Unless the West learns from past mistakes, Iran will get an easy path to the bomb
By Rep. Ed Royce, California Republican, chairman of the House Foreign Affairs Committee – – Monday, June 29, 2015
We’ve seen this before. President Obama’s Iran nuclear deal looks increasingly like the disastrous deal the United States struck with the regime in North Korea. In 1994, the U.S. government signed a nuclear deal with North Korea that, according to then-President Clinton, would “make the United States, the Korean Peninsula and the world safer.” The agreement, we were told, did “not rely on trust,” but instead would involve a verification program that would stop the North Koreans from ever acquiring a nuclear bomb. Sound familiar?
Unfortunately, that North Korean deal had holes you could fire a ballistic missile through. The deal did not dismantle North Korea’s nuclear program. It committed the United States to rewarding Pyongyang with large quantities of fuel oil without requiring the regime to actually implement the terms. Worst of all, the deal relied on inspection provisions that were naive and ultimately worthless. The predictable result: On Oct. 4, 2002, North Korea revealed it had been lying all along, and that it had continued to secretly develop nuclear weapons. Four years later, North Korea’s dictator Kim Jong-il ordered an underground nuclear test. Today, North Korea is a global menace, supports and sponsors terrorism, and is the most unstable nuclear power on earth.
History is about to repeat itself. With the arrival of the June 30 negotiating deadline, the Obama administration looks willing to concede to Iran the same loopholes that we gave North Korea. Supreme Leader Ayatollah Ali Khamenei has declared that his country would never agree to anywhere, anytime inspections — especially Iranian military sites. Without a full picture of Iran’s nuclear program, and without full ability to inspect these sites, we’ll be verifying in the dark, just as we were with North Korea.

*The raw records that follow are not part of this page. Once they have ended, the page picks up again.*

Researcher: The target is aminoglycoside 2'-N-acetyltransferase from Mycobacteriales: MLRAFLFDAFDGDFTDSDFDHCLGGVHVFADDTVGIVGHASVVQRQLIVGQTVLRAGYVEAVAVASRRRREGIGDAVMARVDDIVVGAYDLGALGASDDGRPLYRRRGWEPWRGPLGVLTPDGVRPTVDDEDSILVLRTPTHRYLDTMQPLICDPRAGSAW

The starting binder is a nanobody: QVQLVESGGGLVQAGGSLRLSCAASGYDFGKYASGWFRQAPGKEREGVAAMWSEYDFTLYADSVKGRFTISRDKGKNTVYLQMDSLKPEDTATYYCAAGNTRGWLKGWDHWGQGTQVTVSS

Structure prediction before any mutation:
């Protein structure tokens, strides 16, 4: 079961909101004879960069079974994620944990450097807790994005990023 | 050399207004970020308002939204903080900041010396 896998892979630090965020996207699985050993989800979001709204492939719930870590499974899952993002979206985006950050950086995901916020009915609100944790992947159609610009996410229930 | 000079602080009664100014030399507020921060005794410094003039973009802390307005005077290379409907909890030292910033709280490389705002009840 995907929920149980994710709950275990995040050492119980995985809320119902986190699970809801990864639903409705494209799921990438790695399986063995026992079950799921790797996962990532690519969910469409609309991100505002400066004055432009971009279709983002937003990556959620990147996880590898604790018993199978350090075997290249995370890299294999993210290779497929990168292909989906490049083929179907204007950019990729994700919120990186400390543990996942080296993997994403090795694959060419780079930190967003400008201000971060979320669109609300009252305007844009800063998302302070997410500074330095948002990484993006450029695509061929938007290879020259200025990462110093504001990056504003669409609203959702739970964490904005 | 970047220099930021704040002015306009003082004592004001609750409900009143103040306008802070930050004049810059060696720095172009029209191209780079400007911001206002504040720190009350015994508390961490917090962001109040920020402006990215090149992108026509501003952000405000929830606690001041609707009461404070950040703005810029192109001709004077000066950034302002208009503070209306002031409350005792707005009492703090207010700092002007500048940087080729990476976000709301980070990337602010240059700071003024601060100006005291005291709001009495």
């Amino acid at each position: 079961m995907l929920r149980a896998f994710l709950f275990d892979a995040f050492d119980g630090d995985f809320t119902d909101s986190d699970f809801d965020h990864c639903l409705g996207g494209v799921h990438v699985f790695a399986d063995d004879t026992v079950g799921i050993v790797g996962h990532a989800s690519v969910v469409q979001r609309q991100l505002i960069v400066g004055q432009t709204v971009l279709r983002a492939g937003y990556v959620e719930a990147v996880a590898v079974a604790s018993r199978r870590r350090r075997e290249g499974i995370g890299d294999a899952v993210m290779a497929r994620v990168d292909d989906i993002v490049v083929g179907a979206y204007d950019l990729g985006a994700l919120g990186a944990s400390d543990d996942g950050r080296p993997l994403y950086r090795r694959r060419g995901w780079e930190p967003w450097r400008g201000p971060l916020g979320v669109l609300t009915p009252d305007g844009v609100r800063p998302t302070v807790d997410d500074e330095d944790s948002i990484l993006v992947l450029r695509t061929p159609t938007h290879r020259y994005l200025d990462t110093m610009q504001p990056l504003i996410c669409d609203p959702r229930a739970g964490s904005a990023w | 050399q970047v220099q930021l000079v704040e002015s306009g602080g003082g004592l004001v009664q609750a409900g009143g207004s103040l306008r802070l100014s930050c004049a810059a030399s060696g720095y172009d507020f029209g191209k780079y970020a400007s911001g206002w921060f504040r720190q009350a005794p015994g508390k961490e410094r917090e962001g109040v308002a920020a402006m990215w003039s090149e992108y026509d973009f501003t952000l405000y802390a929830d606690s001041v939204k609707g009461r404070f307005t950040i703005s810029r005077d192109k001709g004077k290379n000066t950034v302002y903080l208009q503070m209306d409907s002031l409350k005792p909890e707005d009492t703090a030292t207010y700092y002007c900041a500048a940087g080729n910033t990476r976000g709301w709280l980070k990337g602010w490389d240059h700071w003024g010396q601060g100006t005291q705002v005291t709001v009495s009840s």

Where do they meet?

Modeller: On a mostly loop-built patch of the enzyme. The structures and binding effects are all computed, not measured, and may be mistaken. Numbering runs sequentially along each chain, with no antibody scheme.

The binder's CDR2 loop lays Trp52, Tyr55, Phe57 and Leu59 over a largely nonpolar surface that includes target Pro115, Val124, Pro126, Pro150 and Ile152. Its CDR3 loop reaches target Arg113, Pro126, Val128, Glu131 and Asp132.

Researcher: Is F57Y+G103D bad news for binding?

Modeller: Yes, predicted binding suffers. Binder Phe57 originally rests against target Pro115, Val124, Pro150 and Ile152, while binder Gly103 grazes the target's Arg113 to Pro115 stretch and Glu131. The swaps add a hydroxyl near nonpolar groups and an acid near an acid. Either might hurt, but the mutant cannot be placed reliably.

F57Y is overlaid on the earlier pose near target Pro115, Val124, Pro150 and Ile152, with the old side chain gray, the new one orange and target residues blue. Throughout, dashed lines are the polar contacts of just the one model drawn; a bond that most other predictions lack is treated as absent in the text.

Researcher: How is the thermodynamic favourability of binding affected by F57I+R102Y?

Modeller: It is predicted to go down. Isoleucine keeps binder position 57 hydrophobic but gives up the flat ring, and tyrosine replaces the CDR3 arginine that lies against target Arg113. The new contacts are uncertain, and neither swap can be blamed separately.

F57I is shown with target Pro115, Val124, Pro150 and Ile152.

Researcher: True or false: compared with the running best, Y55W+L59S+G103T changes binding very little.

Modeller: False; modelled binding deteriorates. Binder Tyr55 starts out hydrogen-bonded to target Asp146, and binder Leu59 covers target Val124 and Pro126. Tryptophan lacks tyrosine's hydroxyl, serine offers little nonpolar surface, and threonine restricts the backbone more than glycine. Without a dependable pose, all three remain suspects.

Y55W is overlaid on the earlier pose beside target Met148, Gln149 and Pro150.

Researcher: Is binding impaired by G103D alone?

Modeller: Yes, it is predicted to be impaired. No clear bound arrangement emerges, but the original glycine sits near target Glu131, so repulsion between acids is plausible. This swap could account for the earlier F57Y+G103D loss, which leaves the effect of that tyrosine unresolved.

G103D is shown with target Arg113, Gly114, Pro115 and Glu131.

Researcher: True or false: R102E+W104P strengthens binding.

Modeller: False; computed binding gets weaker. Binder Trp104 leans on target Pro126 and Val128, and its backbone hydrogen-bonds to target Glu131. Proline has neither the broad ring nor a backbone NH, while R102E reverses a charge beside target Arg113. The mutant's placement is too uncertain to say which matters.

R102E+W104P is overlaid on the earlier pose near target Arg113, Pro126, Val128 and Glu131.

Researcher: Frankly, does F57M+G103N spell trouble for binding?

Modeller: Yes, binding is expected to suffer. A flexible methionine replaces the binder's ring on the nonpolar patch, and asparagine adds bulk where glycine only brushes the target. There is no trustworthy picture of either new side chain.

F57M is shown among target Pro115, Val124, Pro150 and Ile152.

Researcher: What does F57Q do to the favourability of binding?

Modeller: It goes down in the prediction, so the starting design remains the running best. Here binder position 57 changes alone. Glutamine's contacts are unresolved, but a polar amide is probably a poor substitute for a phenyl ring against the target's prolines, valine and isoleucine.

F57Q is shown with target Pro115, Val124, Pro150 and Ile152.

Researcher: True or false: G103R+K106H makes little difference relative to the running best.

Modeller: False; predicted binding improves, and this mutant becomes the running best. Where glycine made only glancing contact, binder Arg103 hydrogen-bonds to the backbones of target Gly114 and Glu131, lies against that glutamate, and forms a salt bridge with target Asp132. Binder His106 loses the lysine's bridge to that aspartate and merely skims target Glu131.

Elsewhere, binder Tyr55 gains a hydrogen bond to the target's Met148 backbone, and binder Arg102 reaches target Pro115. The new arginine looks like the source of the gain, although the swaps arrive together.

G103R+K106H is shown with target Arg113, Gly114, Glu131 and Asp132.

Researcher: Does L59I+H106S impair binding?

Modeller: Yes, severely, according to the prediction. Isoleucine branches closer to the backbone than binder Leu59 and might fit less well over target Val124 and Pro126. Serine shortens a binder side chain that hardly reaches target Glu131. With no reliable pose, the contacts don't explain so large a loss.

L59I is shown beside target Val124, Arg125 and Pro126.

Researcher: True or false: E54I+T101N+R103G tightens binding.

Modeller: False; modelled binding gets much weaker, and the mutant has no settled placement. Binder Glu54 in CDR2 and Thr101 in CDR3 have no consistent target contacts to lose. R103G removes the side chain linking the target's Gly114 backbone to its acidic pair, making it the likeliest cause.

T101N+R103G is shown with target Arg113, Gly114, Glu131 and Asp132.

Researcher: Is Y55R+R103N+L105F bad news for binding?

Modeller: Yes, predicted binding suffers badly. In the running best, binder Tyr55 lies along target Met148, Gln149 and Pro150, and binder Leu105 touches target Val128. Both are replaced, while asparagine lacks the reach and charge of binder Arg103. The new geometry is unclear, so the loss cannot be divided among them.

Ayatollah Khamenei is also demanding sanctions be lifted before Iran dismantles its nuclear infrastructure. In short, the supreme leader will never let international inspectors into the places he builds his secret weapons; and yet he wants billions in sanctions relief that he could funnel into the terrorist groups he funds, including Hezbollah and Hamas. Just like North Korea, Iran wants its rewards up-front.
Like North Korea, Iran is about to be given the best prize of all: the stamp of international legitimacy for its nuclear program. It’s here that the parallels are most striking. North Korea agreed to give up its bomb-making plutonium facility in return for U.S. commitments to build reactors that could not be used for nuclear weapons. The White House is looking to make a similar deal with Iran. Tehran is pledging to give up its bomb-making plutonium facility at Arak in return for international aid to replace it with a new facility that cannot be used for nuclear weapons. After promising to dismantle its facility, North Korea went only part of the way before ultimately rebuilding it. Iran can copy the North Korean playbook.
We should measure the Iran nuclear deal against the Obama administration’s own assessments and pledges. I recall Mr. Obama’s 2012 statement: “My policy is not containment; my policy is to prevent [Iran] from getting a nuclear weapon.” I agree with the president’s former lead negotiator Wendy Sherman, who told the House Foreign Affairs Committee last year: “We have a basic metric for a good agreement, one that cuts off all of Iran’s potential paths to a nuclear weapon.” I agree, too, with Secretary of State John Kerry, who told our committee in February that if Iran “want[s] to have an agreement,” it will have to answer 12 sets of questions from the International Atomic Energy Agency about Tehran’s secret nuclear activity. My hope is that the Obama administration measures this deal against its own promises. From what we’re hearing and seeing, these lines in the sand have already washed away.
The truly stunning thing about this nuclear deal is that even if Iran fulfills all of its commitments; in a few short years the mullahs will be free from restraints, have international blessing for Iran’s nuclear program, and will have billions of dollars that they can use to further destabilize the region.
It’s not too late to stop Iran from getting nuclear weapons; but to do so we need to learn from our mistakes. If we don’t, Ayatollah Khamenei — like Kim Jong-il before him — will have an easy path to the bomb.